Work task:
Could you copy the records below exactly, keeping none of the images?

▽

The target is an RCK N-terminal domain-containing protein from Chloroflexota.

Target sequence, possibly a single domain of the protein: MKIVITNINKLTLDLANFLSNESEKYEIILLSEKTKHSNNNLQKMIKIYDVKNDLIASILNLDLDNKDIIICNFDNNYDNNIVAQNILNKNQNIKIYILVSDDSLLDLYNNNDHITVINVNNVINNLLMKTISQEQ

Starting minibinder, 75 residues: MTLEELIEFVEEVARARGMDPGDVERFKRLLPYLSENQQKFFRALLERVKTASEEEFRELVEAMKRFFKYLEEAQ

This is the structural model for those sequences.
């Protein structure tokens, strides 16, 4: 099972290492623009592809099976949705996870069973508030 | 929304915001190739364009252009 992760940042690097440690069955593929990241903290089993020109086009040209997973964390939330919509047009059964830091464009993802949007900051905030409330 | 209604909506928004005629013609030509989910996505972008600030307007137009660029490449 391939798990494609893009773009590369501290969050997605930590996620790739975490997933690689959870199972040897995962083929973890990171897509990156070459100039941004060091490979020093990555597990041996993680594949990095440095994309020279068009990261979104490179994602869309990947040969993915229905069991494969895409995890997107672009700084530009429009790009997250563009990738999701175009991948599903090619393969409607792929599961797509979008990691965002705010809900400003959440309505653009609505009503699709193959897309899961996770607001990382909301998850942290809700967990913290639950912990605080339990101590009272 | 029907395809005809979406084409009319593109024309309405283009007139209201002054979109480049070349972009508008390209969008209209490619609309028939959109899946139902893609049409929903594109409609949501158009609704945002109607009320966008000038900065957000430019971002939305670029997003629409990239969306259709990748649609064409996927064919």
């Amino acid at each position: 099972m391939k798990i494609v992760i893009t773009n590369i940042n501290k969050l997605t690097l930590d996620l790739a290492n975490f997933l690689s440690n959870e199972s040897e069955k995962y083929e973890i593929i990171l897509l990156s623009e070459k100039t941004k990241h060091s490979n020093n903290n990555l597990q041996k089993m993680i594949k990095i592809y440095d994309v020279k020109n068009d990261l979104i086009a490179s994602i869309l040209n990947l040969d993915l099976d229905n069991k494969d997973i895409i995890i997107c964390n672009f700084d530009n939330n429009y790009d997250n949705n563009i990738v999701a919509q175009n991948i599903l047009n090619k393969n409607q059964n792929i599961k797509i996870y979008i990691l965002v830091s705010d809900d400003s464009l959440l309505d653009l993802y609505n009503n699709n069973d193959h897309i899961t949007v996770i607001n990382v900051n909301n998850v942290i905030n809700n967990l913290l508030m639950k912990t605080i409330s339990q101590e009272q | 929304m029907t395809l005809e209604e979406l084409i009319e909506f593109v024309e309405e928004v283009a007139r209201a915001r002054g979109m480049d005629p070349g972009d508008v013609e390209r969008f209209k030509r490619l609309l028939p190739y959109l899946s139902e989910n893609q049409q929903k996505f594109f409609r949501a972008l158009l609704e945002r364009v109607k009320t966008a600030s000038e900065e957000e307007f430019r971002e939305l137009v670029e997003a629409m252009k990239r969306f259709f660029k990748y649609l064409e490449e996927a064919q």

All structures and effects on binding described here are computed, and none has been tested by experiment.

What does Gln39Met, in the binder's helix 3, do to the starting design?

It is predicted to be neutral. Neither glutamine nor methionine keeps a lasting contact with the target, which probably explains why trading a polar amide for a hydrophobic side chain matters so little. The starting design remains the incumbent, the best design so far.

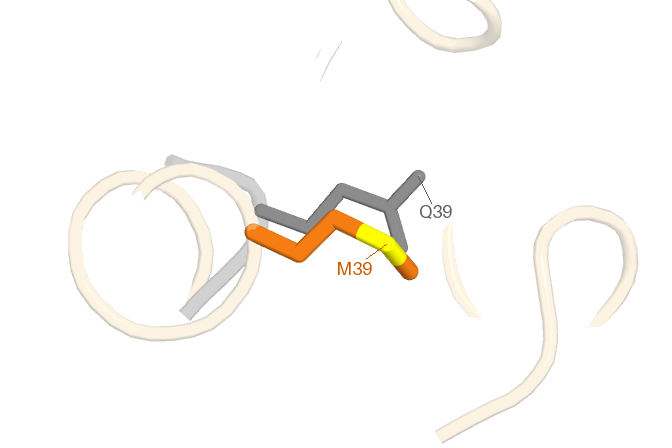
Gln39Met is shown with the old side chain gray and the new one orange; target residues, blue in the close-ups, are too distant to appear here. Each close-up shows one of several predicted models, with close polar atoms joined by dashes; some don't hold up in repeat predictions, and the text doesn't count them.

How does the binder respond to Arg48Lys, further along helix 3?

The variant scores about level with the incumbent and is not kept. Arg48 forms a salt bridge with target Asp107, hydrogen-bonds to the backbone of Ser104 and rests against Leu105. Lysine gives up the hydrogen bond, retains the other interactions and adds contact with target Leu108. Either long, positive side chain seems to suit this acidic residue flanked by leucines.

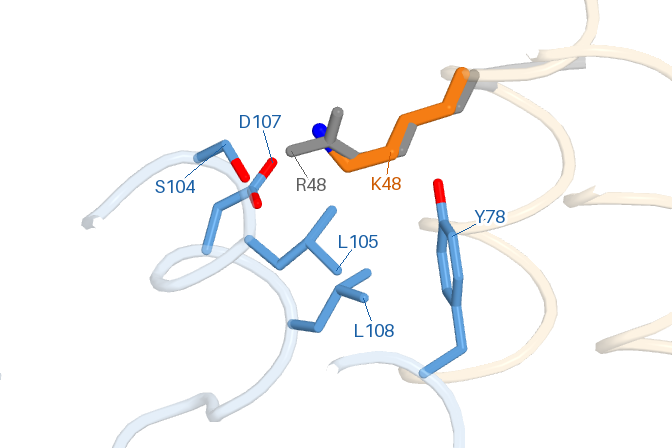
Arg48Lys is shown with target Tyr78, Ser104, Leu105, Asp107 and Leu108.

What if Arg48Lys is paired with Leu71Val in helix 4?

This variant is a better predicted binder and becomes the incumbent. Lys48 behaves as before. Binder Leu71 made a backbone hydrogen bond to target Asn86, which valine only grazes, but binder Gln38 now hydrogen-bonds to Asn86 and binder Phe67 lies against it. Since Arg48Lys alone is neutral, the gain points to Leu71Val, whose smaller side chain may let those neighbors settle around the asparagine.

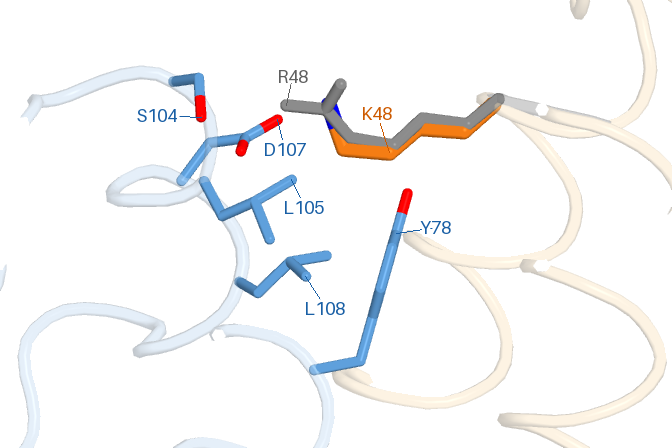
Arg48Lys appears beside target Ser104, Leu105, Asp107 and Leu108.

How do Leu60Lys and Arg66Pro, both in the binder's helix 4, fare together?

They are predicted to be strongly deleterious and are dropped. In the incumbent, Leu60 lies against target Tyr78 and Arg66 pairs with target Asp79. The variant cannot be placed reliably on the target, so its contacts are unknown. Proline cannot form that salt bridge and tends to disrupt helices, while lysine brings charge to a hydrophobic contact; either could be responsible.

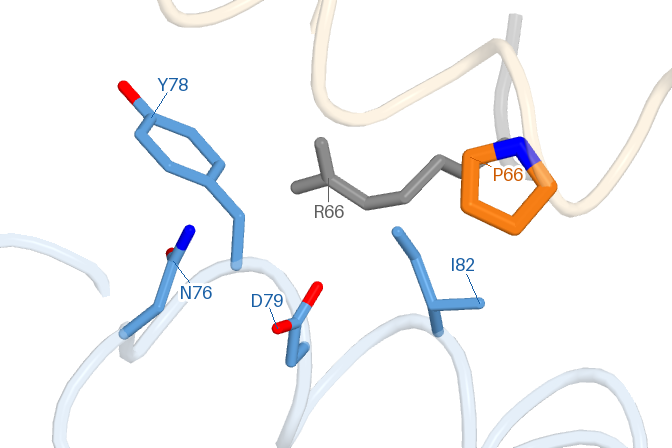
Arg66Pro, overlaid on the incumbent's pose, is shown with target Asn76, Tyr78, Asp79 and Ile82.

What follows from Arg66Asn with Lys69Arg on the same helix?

△

The completed task:
The target is an RCK N-terminal domain-containing protein from Chloroflexota.

Target sequence, possibly a single domain of the protein: MKIVITNINKLTLDLANFLSNESEKYEIILLSEKTKHSNNNLQKMIKIYDVKNDLIASILNLDLDNKDIIICNFDNNYDNNIVAQNILNKNQNIKIYILVSDDSLLDLYNNNDHITVINVNNVINNLLMKTISQEQ

Starting minibinder, 75 residues: MTLEELIEFVEEVARARGMDPGDVERFKRLLPYLSENQQKFFRALLERVKTASEEEFRELVEAMKRFFKYLEEAQ

This is the structural model for those sequences.
């Protein structure tokens, strides 16, 4: 099972290492623009592809099976949705996870069973508030 | 929304915001190739364009252009 992760940042690097440690069955593929990241903290089993020109086009040209997973964390939330919509047009059964830091464009993802949007900051905030409330 | 209604909506928004005629013609030509989910996505972008600030307007137009660029490449 391939798990494609893009773009590369501290969050997605930590996620790739975490997933690689959870199972040897995962083929973890990171897509990156070459100039941004060091490979020093990555597990041996993680594949990095440095994309020279068009990261979104490179994602869309990947040969993915229905069991494969895409995890997107672009700084530009429009790009997250563009990738999701175009991948599903090619393969409607792929599961797509979008990691965002705010809900400003959440309505653009609505009503699709193959897309899961996770607001990382909301998850942290809700967990913290639950912990605080339990101590009272 | 029907395809005809979406084409009319593109024309309405283009007139209201002054979109480049070349972009508008390209969008209209490619609309028939959109899946139902893609049409929903594109409609949501158009609704945002109607009320966008000038900065957000430019971002939305670029997003629409990239969306259709990748649609064409996927064919």
């Amino acid at each position: 099972m391939k798990i494609v992760i893009t773009n590369i940042n501290k969050l997605t690097l930590d996620l790739a290492n975490f997933l690689s440690n959870e199972s040897e069955k995962y083929e973890i593929i990171l897509l990156s623009e070459k100039t941004k990241h060091s490979n020093n903290n990555l597990q041996k089993m993680i594949k990095i592809y440095d994309v020279k020109n068009d990261l979104i086009a490179s994602i869309l040209n990947l040969d993915l099976d229905n069991k494969d997973i895409i995890i997107c964390n672009f700084d530009n939330n429009y790009d997250n949705n563009i990738v999701a919509q175009n991948i599903l047009n090619k393969n409607q059964n792929i599961k797509i996870y979008i990691l965002v830091s705010d809900d400003s464009l959440l309505d653009l993802y609505n009503n699709n069973d193959h897309i899961t949007v996770i607001n990382v900051n909301n998850v942290i905030n809700n967990l913290l508030m639950k912990t605080i409330s339990q101590e009272q | 929304m029907t395809l005809e209604e979406l084409i009319e909506f593109v024309e309405e928004v283009a007139r209201a915001r002054g979109m480049d005629p070349g972009d508008v013609e390209r969008f209209k030509r490619l609309l028939p190739y959109l899946s139902e989910n893609q049409q929903k996505f594109f409609r949501a972008l158009l609704e945002r364009v109607k009320t966008a600030s000038e900065e957000e307007f430019r971002e939305l137009v670029e997003a629409m252009k990239r969306f259709f660029k990748y649609l064409e490449e996927a064919q």

All structures and effects on binding described here are computed, and none has been tested by experiment.

What does Gln39Met, in the binder's helix 3, do to the starting design?

It is predicted to be neutral. Neither glutamine nor methionine keeps a lasting contact with the target, which probably explains why trading a polar amide for a hydrophobic side chain matters so little. The starting design remains the incumbent, the best design so far.

Gln39Met is shown with the old side chain gray and the new one orange; target residues, blue in the close-ups, are too distant to appear here. Each close-up shows one of several predicted models, with close polar atoms joined by dashes; some don't hold up in repeat predictions, and the text doesn't count them.

How does the binder respond to Arg48Lys, further along helix 3?

The variant scores about level with the incumbent and is not kept. Arg48 forms a salt bridge with target Asp107, hydrogen-bonds to the backbone of Ser104 and rests against Leu105. Lysine gives up the hydrogen bond, retains the other interactions and adds contact with target Leu108. Either long, positive side chain seems to suit this acidic residue flanked by leucines.

Arg48Lys is shown with target Tyr78, Ser104, Leu105, Asp107 and Leu108.

What if Arg48Lys is paired with Leu71Val in helix 4?

This variant is a better predicted binder and becomes the incumbent. Lys48 behaves as before. Binder Leu71 made a backbone hydrogen bond to target Asn86, which valine only grazes, but binder Gln38 now hydrogen-bonds to Asn86 and binder Phe67 lies against it. Since Arg48Lys alone is neutral, the gain points to Leu71Val, whose smaller side chain may let those neighbors settle around the asparagine.

Arg48Lys appears beside target Ser104, Leu105, Asp107 and Leu108.

How do Leu60Lys and Arg66Pro, both in the binder's helix 4, fare together?

They are predicted to be strongly deleterious and are dropped. In the incumbent, Leu60 lies against target Tyr78 and Arg66 pairs with target Asp79. The variant cannot be placed reliably on the target, so its contacts are unknown. Proline cannot form that salt bridge and tends to disrupt helices, while lysine brings charge to a hydrophobic contact; either could be responsible.

Arg66Pro, overlaid on the incumbent's pose, is shown with target Asn76, Tyr78, Asp79 and Ile82.

What follows from Arg66Asn with Lys69Arg on the same helix?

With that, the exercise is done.